Outside of clinical trials, one further case of papillary thyroid carcinoma [63], one case of malignant melanoma [64] and one case of Castleman’s disease (a prelymphomatous condition) [38] have separately been reported. In addition, in our recent long-term follow-up cohort of 100 patients, 10 patients developed malignant/pre-malignant conditions. Three patients had monoclonal gammopathy of uncertain significance (MGUS), one of which was also diagnosed with a meningioma, two basal cell carcinomas and five patients had cervical dysplasia. Despite the theoretical risk of cervical malignancy following T lymphocyte depletion, there is currently no definitive available evidence that individual risk is increased compared to that of the background population. Despite this, it is recommended that female patients undergo annual cervical screening following treatment [65]. It should be noted that the risk of malignancy following immunosuppression may take many years to manifest and therefore detailed post-marketing surveillance will be essential to better define long-term risks.

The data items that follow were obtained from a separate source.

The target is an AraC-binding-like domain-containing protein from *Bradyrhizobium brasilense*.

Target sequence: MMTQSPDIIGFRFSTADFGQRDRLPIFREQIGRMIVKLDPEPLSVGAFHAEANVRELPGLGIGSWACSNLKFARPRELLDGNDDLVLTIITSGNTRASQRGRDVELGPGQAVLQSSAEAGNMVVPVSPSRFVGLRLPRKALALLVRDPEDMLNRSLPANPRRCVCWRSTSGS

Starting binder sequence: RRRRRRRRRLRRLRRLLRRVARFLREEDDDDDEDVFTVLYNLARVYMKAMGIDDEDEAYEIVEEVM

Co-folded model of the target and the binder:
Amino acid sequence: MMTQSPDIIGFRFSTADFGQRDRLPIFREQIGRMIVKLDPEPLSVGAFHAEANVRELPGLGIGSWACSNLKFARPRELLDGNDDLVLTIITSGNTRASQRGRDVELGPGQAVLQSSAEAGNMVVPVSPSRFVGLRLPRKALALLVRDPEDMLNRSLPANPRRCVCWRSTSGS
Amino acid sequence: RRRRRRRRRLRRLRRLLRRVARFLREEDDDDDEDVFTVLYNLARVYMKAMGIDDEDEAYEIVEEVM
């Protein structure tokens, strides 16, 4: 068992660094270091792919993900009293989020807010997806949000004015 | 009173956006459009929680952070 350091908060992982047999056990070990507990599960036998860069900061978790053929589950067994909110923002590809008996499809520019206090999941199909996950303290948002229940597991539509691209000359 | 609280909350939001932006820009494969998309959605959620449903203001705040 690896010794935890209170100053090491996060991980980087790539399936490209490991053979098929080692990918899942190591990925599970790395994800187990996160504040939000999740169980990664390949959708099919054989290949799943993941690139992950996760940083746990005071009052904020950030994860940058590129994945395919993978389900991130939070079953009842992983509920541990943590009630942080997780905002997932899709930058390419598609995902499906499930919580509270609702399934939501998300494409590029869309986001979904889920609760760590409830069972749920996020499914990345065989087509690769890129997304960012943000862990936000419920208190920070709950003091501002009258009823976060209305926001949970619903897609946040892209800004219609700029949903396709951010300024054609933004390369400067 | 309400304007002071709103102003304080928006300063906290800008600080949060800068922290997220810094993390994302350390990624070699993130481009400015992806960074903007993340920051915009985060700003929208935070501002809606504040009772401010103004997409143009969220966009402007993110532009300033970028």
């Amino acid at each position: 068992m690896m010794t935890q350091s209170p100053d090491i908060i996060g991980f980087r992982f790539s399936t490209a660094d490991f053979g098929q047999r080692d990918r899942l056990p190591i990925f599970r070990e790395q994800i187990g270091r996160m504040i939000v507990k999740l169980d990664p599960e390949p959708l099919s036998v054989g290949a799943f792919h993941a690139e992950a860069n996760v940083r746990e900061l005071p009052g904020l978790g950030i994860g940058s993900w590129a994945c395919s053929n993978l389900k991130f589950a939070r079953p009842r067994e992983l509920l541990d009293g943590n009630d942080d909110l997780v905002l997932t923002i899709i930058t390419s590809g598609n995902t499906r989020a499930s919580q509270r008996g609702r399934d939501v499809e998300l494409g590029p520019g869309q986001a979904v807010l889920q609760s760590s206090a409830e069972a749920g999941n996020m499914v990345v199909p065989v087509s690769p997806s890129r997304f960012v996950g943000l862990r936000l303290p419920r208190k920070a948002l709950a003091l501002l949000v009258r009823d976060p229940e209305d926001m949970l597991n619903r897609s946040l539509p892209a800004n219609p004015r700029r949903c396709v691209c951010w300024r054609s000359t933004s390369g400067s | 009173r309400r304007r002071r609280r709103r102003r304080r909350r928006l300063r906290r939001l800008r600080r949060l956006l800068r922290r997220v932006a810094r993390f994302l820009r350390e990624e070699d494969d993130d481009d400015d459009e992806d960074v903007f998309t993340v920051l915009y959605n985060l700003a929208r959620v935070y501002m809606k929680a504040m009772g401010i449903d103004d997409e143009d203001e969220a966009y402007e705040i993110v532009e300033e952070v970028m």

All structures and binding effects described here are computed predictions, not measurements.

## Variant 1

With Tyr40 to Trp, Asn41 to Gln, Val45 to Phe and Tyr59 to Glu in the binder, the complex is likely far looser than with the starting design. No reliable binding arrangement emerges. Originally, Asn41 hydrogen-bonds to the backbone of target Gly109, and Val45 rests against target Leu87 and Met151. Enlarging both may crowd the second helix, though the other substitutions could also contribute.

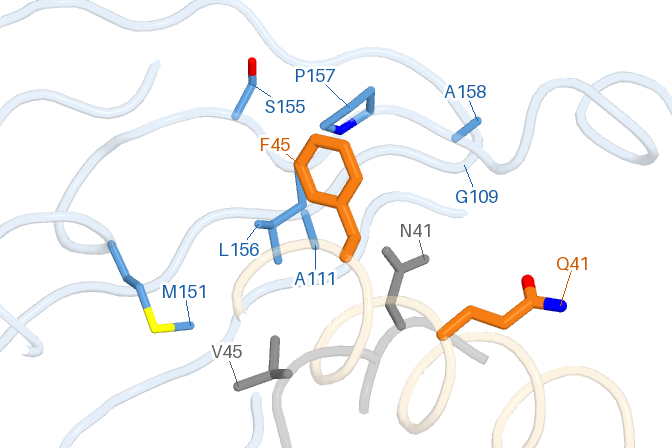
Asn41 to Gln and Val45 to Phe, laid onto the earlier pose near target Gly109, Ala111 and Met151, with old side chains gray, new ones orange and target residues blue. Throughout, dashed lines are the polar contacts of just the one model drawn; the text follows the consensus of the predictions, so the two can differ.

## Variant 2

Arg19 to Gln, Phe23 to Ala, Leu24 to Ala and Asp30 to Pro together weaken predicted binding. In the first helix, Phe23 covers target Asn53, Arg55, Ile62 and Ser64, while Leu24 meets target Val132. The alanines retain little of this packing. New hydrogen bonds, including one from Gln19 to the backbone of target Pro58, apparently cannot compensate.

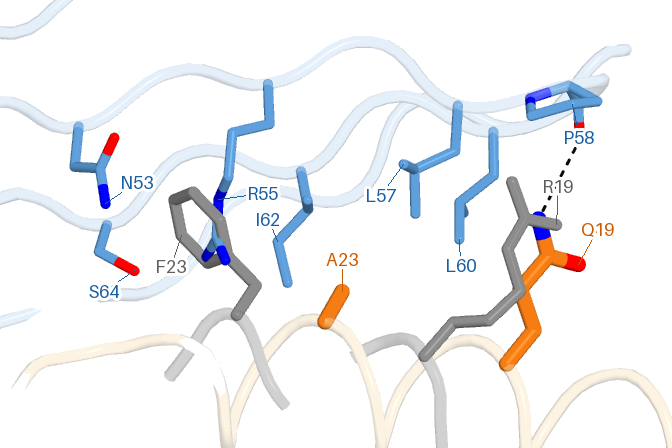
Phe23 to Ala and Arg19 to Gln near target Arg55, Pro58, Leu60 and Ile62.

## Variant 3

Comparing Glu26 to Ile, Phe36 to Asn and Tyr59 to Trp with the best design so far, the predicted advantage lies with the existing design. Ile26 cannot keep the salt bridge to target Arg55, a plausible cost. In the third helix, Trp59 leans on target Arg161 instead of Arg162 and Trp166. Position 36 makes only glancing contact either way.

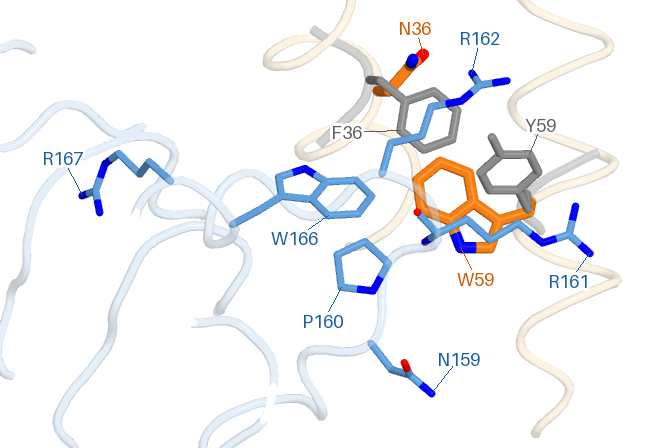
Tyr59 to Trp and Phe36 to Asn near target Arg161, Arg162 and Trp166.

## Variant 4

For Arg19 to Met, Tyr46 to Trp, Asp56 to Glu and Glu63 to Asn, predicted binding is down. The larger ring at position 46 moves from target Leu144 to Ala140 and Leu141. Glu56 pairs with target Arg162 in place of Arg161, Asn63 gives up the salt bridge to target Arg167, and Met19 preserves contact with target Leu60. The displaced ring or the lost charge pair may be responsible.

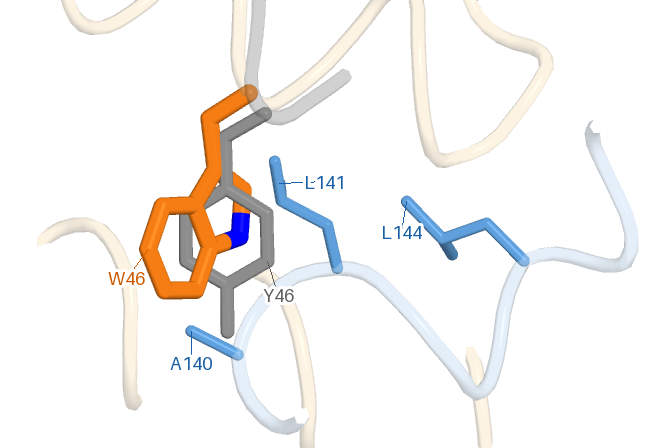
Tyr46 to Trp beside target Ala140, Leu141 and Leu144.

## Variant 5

Alemtuzumab may cross the placental barrier and therefore potentially produce harmful effects on the foetus. In animal studies, reproductive toxicity has been demonstrated although data in humans is lacking. It is unknown therefore whether alemtuzumab administration effects reproductive capacity or teratogenicity [65]. Because of the theoretical risk of pregnancy adverse events, the parent company recommends effective contraception during and for 4 months following treatment. The most recently reported data of 1486 patients (64.8 % female) treated in the clinical trials reveals 179 pregnancies occurring in 131 patients. Of completed pregnancies, 104 (66 %) were live births. No congenital abnormalities have been observed in delivered infants. Excluding pregnancies with unknown outcomes, there were 36 (21 %) spontaneous abortions, 16 (9 %) elective abortions and 1 (0.6 %) stillbirth. Rates of spontaneous abortions are similar to those in the general population [66]. Although CD52 is expressed in the epididymis, seminal vesicle, sperm and seminal fluid, suggesting a theoretical risk of reduced male fertility, a small study has not demonstrated any effects on sperm motility, morphology or count [67].